Around the bar, we used to sing, "10,000 dollars going to the folks," and laugh. After the losses and near losses we had experienced, the song didn't seem very funny anymore.

The Bar at Cerola

This period of the war -- support for our troops on the Hitler Line and the Anzio support prior to the breakout -- was the toughest period of the war for the 316th Squadron from the standpoint of duration and intensity of these operations and intensity of enemy flak. Air opposition remained spasmodic, but frequent enough to keep us on our toes. It is hard to say which of our mission categories, close support or interdiction, was more important, but we considered ourselves more effective than any other outfit at both.

Flying two or three of those missions a day nearly every day tended to make us lean and mean. One day we had bombed our enemy artillery battery target and were doing our patrol time over the beachhead. I must have been thinking about our poor bastards down there in their holes when I decided to do something that might shake up the Jerries a little bit. I was certainly not thinking about all the times we had talked about not doing stupid things unless we had to.

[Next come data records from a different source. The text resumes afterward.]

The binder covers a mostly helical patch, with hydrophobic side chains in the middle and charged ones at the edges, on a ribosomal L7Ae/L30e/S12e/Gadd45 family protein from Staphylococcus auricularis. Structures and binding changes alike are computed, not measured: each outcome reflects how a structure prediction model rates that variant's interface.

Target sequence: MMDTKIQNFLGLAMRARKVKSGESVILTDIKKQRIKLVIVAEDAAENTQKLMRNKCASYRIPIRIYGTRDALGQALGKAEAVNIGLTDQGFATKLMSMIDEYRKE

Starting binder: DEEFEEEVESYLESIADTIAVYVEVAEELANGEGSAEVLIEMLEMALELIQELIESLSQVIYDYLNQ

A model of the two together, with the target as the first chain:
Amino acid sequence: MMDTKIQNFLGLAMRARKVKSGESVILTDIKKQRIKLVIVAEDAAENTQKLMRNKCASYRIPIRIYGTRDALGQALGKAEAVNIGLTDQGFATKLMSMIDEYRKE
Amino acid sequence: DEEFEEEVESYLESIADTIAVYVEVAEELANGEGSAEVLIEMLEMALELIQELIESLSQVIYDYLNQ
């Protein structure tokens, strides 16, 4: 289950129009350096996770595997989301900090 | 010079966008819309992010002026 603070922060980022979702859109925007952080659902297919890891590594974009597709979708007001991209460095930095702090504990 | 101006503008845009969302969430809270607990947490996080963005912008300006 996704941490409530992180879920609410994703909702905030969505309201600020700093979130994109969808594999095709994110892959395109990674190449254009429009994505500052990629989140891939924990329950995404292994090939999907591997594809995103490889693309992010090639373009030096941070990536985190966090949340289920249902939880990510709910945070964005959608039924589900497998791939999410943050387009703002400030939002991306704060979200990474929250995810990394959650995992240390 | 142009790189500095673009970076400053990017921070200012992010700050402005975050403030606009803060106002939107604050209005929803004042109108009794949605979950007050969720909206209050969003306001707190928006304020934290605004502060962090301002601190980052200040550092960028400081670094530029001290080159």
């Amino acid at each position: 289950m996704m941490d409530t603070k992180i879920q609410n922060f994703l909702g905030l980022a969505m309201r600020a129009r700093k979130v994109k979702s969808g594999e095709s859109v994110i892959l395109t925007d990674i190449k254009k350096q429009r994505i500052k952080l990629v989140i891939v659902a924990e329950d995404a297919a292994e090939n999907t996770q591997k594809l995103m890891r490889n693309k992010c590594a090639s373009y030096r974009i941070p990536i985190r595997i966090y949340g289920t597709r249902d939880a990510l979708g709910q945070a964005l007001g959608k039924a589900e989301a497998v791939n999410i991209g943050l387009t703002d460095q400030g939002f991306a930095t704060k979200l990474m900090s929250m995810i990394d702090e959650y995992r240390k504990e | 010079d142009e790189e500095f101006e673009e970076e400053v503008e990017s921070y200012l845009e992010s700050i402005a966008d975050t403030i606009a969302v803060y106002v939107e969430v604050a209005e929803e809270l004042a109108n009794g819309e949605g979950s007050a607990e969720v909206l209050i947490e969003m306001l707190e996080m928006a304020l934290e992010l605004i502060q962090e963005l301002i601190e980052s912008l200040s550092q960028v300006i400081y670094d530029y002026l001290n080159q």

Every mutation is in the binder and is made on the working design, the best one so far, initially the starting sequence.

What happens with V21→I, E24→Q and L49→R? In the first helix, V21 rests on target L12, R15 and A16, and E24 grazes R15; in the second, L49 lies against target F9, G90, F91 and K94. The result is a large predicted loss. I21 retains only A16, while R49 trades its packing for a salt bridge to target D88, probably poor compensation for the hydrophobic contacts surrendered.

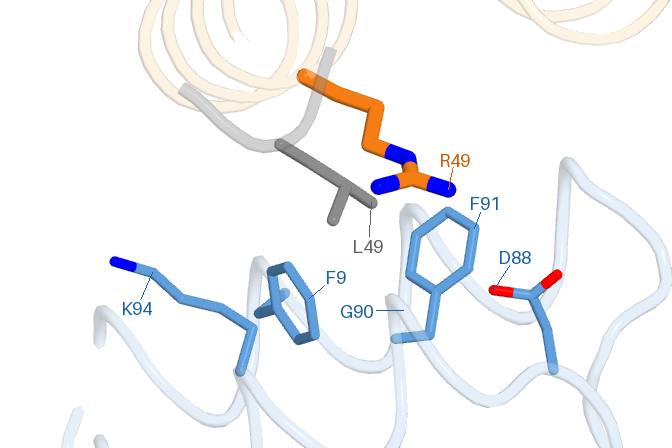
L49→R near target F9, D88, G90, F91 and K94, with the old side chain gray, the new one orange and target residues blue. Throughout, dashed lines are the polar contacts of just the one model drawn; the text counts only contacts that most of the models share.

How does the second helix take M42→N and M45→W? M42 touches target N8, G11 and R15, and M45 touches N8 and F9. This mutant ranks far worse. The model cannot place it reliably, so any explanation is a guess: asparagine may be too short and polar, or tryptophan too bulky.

One section of the bomb line at that time was a stretch of railroad track -- anything on the easterly side of that track was enemy. As we turned for our last patrol lap from south to north I told top flight to maintain cover while we did a little strafing run. Leaving about 9000 feet we rolled out of the turn line abreast in a steep dive parallel to the bomb line on the enemy's side. Coming down like bats out of hell, we spread out a little wider at about 3000 feet and started firing as we came right on down to the deck. We hosed them like demons for three or four miles.

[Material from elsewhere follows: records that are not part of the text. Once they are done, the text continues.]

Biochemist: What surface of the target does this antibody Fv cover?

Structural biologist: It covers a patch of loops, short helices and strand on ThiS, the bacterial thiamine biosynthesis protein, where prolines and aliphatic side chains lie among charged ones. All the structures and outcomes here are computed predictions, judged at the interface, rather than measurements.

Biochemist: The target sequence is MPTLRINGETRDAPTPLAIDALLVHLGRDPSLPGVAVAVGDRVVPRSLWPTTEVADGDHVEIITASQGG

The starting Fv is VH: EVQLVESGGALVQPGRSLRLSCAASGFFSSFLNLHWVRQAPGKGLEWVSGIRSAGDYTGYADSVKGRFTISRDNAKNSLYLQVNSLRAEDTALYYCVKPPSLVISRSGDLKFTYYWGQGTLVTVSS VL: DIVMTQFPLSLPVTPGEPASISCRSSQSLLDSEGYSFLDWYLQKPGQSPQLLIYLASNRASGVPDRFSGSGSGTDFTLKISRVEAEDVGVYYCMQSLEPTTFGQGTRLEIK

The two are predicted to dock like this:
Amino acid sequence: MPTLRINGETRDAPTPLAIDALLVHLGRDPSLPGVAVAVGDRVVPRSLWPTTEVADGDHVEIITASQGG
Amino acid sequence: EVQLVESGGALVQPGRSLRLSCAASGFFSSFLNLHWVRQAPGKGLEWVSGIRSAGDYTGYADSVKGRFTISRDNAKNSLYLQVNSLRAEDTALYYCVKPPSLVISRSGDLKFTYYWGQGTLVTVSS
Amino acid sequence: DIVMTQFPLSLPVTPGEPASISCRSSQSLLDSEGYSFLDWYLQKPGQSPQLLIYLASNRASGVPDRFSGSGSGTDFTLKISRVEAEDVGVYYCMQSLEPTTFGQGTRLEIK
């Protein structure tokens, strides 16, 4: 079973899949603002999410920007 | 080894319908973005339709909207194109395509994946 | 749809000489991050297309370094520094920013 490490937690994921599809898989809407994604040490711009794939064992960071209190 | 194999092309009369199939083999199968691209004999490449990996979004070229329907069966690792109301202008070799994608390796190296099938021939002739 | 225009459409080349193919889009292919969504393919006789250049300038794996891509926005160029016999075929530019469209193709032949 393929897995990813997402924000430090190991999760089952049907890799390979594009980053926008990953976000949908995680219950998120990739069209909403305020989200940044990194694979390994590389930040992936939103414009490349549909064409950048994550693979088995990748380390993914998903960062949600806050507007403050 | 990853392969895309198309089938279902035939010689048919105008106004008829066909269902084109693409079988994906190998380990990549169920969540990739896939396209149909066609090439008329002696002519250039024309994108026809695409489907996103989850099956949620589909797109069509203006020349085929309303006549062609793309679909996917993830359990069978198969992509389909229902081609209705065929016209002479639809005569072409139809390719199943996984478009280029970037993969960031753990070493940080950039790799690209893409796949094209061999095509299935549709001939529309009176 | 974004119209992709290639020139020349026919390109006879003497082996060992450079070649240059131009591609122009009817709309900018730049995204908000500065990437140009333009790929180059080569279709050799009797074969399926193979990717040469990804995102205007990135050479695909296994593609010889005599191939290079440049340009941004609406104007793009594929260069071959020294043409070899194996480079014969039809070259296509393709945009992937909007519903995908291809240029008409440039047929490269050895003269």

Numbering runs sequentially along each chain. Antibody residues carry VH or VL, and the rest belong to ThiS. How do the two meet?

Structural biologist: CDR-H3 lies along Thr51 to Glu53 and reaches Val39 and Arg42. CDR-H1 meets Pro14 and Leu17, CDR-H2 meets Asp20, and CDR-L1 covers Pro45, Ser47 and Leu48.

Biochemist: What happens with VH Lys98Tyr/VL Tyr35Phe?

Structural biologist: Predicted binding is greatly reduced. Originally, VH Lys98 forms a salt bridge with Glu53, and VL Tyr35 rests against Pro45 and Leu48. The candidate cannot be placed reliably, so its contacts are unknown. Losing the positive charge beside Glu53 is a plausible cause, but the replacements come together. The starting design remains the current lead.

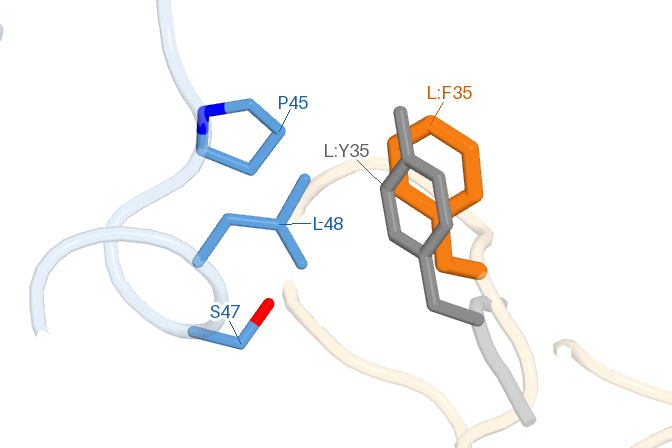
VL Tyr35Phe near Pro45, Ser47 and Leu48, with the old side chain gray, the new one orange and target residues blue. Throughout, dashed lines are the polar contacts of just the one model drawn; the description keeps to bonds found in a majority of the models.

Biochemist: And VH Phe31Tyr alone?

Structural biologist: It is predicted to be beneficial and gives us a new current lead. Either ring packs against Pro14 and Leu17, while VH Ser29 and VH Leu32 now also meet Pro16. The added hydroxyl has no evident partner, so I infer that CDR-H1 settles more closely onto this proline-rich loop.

I had not realized that there could be so many Germans in the ditches and wadis that close to the bomb line. I could see them and signs of them everywhere; and it seemed like every damned one of them were shooting back-at us. I was absolutely sure of that when a German helmet, passed right over the top of my right wing -- there wasn't a head in it so somebody had been mad enough to throw it at me. I decided maybe that was enough and called a left turn to climb back to altitude over our territory. There was no real way to assess what we had done to the enemy, but we brought back enough holes in the birds to prove that we knew where they were and that they were there in force.